In Who’s Going to Love Me Now? a 40-year-old London- based gay chorister attempts to reconnect with his estranged Israeli family; Life Animated sees a profoundly autistic boy learning to communicate by reciting from Disney films; Colm Flynn’s Mattress Men traces the evolution of Mattress Mick; The Lovers and the Despot chronicles Kim Jong-il’s bizarre 1978 kidnapping of a South Korean celebrity couple.

Socially minded viewers should also check out Pieter- Jan De Pue’s Afghani chronicle The Land of the Enlightened, or Des Henderson’s historical account of Project Children in How To Defuse a Bomb. Long-time documentary fans are advised that A Family Affair is this year’s Capturing the Friedmans and The Music of Strangers: Yo Yo Ma and the Silk Road Ensemble is this year’s Buena Vista Social Club.
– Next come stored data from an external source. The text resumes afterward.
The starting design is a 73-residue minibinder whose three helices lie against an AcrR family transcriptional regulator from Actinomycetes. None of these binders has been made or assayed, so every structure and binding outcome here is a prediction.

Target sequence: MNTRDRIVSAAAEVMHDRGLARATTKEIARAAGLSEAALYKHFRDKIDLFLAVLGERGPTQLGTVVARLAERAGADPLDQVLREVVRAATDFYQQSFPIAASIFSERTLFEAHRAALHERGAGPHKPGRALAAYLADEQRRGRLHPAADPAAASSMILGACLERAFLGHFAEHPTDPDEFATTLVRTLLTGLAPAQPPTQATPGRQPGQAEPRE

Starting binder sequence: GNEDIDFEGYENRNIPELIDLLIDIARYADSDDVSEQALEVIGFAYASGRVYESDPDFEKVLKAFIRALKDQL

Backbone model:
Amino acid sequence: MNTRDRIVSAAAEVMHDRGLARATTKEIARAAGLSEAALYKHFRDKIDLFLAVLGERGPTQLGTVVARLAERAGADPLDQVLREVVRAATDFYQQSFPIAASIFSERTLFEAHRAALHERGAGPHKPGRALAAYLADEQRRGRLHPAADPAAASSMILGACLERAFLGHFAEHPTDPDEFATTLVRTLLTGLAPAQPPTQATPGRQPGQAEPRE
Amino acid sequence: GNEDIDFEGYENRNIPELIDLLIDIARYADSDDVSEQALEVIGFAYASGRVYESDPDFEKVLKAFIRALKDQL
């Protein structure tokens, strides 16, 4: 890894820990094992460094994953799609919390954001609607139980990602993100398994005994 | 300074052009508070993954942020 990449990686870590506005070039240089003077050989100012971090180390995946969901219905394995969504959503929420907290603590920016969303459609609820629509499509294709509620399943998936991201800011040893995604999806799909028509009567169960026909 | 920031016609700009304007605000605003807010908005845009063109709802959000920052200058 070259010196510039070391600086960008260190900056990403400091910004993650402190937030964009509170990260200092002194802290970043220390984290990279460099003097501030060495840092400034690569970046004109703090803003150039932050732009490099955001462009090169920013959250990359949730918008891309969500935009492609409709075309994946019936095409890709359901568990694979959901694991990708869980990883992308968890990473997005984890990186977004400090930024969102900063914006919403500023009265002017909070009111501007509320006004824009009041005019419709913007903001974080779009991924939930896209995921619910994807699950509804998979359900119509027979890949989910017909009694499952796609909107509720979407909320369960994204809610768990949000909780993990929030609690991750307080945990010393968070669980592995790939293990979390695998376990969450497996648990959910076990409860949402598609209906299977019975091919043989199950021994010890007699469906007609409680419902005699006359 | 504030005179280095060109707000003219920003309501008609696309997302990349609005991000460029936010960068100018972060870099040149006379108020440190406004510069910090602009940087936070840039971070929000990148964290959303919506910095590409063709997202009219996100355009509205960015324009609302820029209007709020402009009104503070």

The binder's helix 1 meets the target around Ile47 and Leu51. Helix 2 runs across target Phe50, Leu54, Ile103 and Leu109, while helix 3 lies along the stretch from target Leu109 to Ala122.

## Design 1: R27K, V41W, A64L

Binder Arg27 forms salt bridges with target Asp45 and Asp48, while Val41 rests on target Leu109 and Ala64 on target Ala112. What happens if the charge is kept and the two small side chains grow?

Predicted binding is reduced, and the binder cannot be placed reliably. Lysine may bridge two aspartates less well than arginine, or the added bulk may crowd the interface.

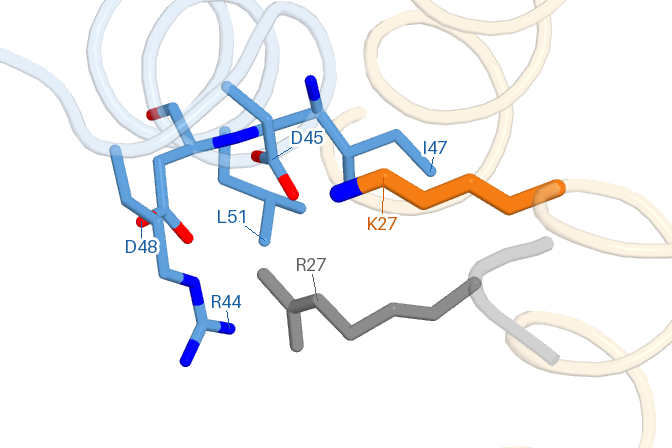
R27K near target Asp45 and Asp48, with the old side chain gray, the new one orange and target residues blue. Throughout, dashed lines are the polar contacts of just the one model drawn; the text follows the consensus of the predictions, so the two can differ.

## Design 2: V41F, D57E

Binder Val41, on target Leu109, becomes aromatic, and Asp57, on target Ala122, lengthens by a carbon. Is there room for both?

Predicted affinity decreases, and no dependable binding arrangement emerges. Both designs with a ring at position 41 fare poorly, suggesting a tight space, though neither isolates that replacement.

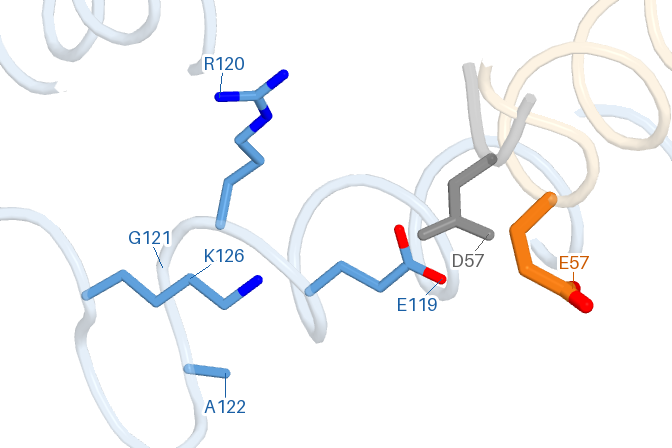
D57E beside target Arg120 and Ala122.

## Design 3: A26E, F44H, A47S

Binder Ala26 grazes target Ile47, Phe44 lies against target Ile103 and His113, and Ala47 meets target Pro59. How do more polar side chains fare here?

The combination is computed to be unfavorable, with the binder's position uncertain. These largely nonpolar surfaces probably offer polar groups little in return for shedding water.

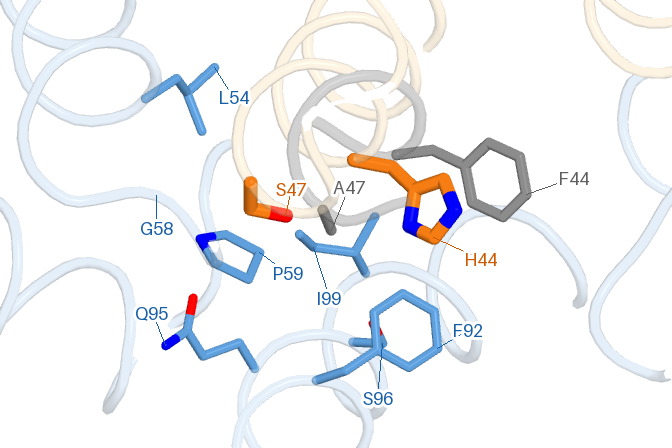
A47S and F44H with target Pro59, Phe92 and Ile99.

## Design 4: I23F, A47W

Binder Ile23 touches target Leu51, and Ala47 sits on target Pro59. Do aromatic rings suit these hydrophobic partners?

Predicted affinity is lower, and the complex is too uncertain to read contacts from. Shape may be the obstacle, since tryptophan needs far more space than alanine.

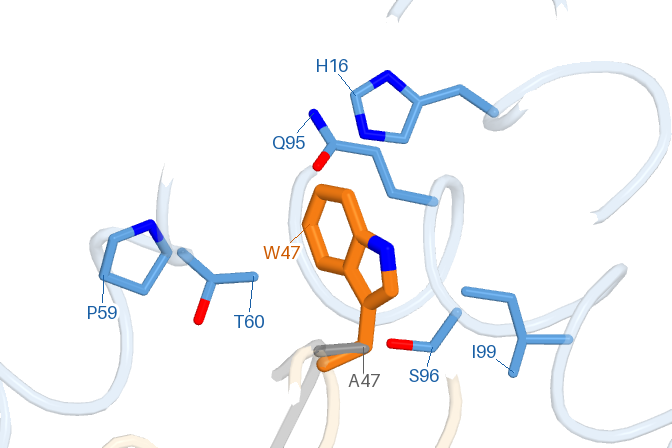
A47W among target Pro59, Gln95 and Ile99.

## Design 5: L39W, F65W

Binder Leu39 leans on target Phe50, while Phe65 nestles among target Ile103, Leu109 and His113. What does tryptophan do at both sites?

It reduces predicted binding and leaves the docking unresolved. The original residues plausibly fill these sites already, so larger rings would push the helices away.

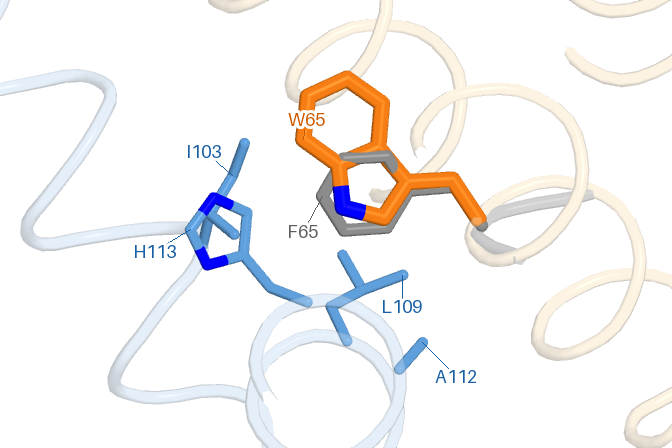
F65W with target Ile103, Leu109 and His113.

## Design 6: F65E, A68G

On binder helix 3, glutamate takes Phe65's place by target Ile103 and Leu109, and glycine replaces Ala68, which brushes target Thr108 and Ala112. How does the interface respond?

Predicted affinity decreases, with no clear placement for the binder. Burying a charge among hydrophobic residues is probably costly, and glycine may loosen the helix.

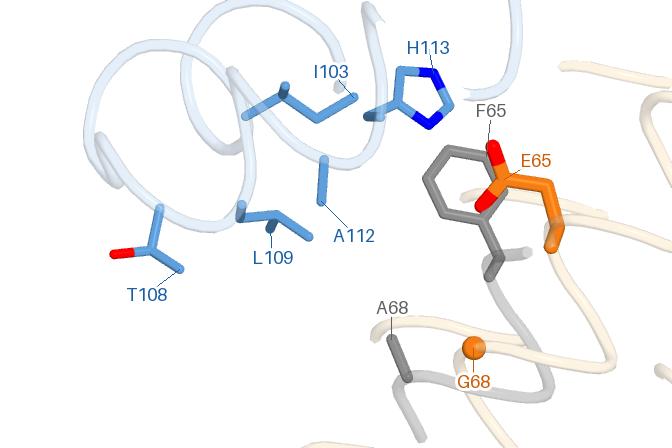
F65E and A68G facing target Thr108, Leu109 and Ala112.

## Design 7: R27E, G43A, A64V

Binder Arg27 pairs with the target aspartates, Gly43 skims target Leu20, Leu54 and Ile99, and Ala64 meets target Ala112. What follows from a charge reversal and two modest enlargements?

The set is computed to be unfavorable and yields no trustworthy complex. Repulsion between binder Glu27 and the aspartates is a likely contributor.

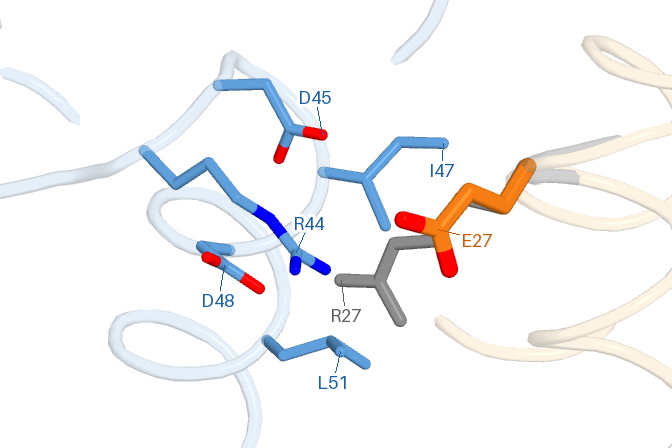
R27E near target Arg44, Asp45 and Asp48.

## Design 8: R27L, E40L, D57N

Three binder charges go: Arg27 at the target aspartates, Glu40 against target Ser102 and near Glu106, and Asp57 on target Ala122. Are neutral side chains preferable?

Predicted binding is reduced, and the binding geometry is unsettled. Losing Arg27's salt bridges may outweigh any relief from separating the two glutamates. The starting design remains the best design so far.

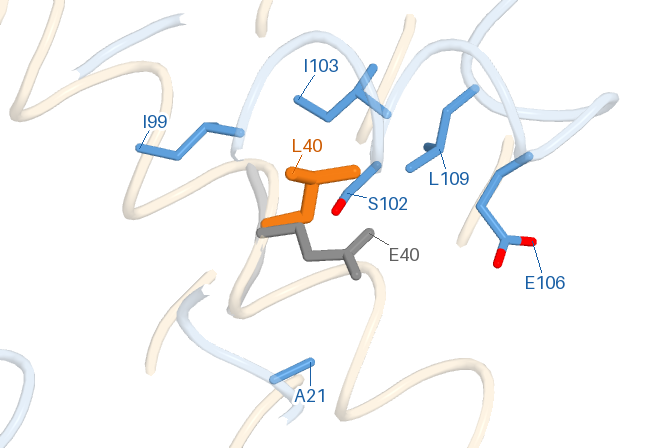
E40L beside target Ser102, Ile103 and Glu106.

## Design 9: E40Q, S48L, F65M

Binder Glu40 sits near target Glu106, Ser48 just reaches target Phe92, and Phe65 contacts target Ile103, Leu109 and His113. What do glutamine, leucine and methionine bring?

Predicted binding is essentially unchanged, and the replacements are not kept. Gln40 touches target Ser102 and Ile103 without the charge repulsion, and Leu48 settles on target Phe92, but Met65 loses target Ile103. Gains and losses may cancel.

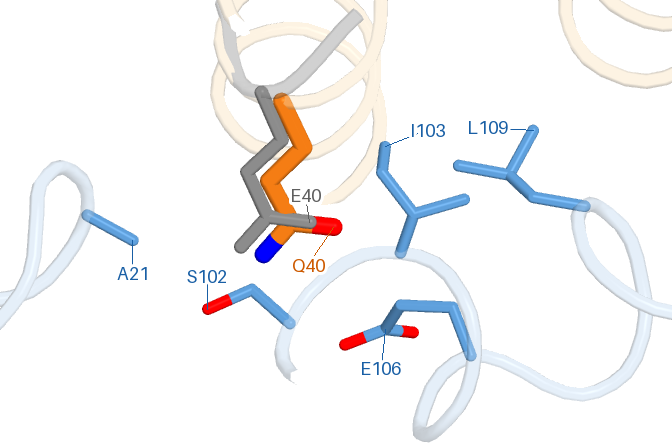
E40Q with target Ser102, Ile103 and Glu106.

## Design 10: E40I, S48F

The IFI Documentary Festival begins on Thursday 22nd and continues until Sunday September 25th. For more, see ifi.ie

Picture This
Spirit Store, Dundalk, Co Louth 9pm €12 (sold out)
spiritstore.ie

You will by now have read about the success story of Picture This, the core of which is Athy musicians Ryan Hennessy and Jimmy Rainsford. This gig kick-starts a debut nationwide tour. Remarkably, all dates are sold out, including three November shows at Dublin's Olympia. Bigger venues in 2017? You betcha.

Off Centre
Droichead Arts Centre, Drogheda Until Nov 4
droichead.com

Marie Hanlon's playful, lyrical abstract paintings have given way to other means of expression – or expanded means of expression, because Hanlon's concerns remain the same, rooted in the dynamics and ambiguity of perception. Here she continues her exploration of the moving image and 3D constructions. And she makes a wall drawing.

Scorch
Everyman Theatre. Ends Sep 17 8pm everymancork.com; Hawk's Well Theatre. Sep 22 8pm €15/€7.50
hawkswell.com

Fresh from its award-winning performances in Edinburgh, and recipient of the Irish Times Theatre Award for Best New Play, Stacey Gregg's monologue piece Scorch now undertakes an Irish tour, produced by Belfast's Prime Cut Productions. Inspired by the details of a real court case, it follows the story of Kes, played by Amy McAllister, a gender-curious teen who identifies implicitly as a boy, watching sci-fi movies "through the dude's point of view" and seizing an alternative identity allowed by internet avatars. "She thinks I'm a guy," Kes says of an online acquaintance. "And I don't correct her." The consequences for a gender-fluid individual who comes up against much more inflexible systems of identity are tragic, but Gregg's play is equally engaged with the gendering and sexualisation of culture. Or, as the gamer Kes might put it, who gets to be Player One?